Vers 14H00 GMT (16H00 à Paris), le baril de Brent de la mer du Nord pour livraison en juillet, dont c'est le dernier jour de cotation, valait 64,84 dollars à Londres, en baisse de 2,03 dollars par rapport à la clôture de jeudi. A New York, le baril de WTI pour la même échéance perdait 1,54 dollar à 55,05 dollars.

Vers 09H15 GMT, le Brent a sombré à 64,37 dollars et le WTI à 54,72 dollars vers 13H50 GMT, à leurs plus bas depuis début mars.

"Le pétrole est en train d'accentuer ses pertes sur un mois" alors que mai sera la première baisse mensuelle de 2019, a commenté Han Tan, analyste chez FXTM, qui souligne que "les pertes ont été alimentées par les droits de douane américains sur les importations mexicaines tout juste annoncés par Donald Trump et par une hausse des stocks d'essence aux Etats-Unis".

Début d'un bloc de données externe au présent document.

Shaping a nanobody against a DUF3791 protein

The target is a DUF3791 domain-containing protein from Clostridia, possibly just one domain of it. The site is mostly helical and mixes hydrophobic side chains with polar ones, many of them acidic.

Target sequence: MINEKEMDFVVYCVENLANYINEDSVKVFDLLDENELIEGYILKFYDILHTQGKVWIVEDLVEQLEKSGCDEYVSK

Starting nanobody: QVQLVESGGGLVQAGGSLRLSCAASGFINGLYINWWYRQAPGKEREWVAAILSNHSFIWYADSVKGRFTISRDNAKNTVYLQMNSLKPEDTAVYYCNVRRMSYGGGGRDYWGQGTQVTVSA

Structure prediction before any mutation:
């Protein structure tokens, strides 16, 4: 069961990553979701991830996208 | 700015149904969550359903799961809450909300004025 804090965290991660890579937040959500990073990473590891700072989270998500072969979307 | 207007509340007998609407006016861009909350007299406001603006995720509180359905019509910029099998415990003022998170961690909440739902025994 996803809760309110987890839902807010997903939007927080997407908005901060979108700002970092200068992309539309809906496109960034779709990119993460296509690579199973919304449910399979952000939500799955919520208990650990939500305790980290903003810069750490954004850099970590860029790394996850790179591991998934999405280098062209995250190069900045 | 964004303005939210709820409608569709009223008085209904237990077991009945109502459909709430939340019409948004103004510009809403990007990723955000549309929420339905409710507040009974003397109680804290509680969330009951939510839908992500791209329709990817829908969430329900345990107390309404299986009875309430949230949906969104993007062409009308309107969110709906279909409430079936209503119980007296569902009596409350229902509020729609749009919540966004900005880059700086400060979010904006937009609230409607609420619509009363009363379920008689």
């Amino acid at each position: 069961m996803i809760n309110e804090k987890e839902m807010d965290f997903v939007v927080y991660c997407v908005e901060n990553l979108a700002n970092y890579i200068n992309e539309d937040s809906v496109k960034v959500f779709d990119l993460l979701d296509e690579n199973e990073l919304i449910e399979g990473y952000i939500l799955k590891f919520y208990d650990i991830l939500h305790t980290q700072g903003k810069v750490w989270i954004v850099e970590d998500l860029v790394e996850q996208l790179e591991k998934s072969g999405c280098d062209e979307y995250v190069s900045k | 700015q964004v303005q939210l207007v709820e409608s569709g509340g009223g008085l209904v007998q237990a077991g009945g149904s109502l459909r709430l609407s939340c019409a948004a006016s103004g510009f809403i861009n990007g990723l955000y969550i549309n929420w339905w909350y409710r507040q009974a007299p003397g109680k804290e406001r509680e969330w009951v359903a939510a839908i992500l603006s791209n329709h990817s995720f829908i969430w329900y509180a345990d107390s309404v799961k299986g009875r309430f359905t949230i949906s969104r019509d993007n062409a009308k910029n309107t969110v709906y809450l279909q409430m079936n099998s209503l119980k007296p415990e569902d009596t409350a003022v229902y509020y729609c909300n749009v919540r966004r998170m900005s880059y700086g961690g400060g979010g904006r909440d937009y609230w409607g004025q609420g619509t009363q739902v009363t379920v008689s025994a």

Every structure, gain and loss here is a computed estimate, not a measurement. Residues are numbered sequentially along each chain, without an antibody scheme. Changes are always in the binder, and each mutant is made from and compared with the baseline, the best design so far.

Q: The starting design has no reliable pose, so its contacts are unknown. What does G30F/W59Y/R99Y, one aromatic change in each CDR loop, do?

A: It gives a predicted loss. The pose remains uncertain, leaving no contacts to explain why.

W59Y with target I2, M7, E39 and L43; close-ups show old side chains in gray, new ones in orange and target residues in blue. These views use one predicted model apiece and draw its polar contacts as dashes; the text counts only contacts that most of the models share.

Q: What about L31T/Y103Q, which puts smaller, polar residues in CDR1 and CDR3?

Le président américain a annoncé que les Etats-Unis allaient mettre en place "des tarifs douaniers de 5% sur tous les biens en provenance du Mexique" et que ces derniers allaient "progressivement augmenter tant que le problème de l'immigration clandestine n'est pas résolu".

Les tensions commerciales détournent les investisseurs des valeurs dépendantes de la croissance mondiale, dont le pétrole fait partie.

Mais, comme les analystes de JBC Energy le soulignent, l'offre de pétrole va également être affectée par ces droits de douane si aucune exemption n'est faite pour l'or noir.

"Le débit de pétrole mexicain vers les Etats-Unis avait atteint 660.000 barils par jour en mai, soit 200.000 barils de plus qu'en mai 2018", ont-ils rappelé.

Les Etats-Unis utilisent le brut extrait au Mexique, plus lourd que la production texane, pour remplacer les barils venus du Venezuela et de l'Iran, eux aussi plus lourds, mais interdits sur le sol américain par des sanctions. Les raffineries américaines sont dépendantes de ces pétroles lourds, qu'ils mélangent à des pétroles plus légers, comme le pétrole de schiste, pour créer des produits raffinés.

Pour l'instant, le marché se focalise surtout sur l'effet que le conflit commercial provoque sur la demande, et s'inquiète de voir les stocks d'essence s'accumuler.

La semaine achevée le 24 mai, les réserves de brut ont reculé de 300.000 barils mais celles d'essence ont grimpé de 2,2 millions de barils, selon les données publiées jeudi par l'Agence américaine d'information sur l'Energie (EIA).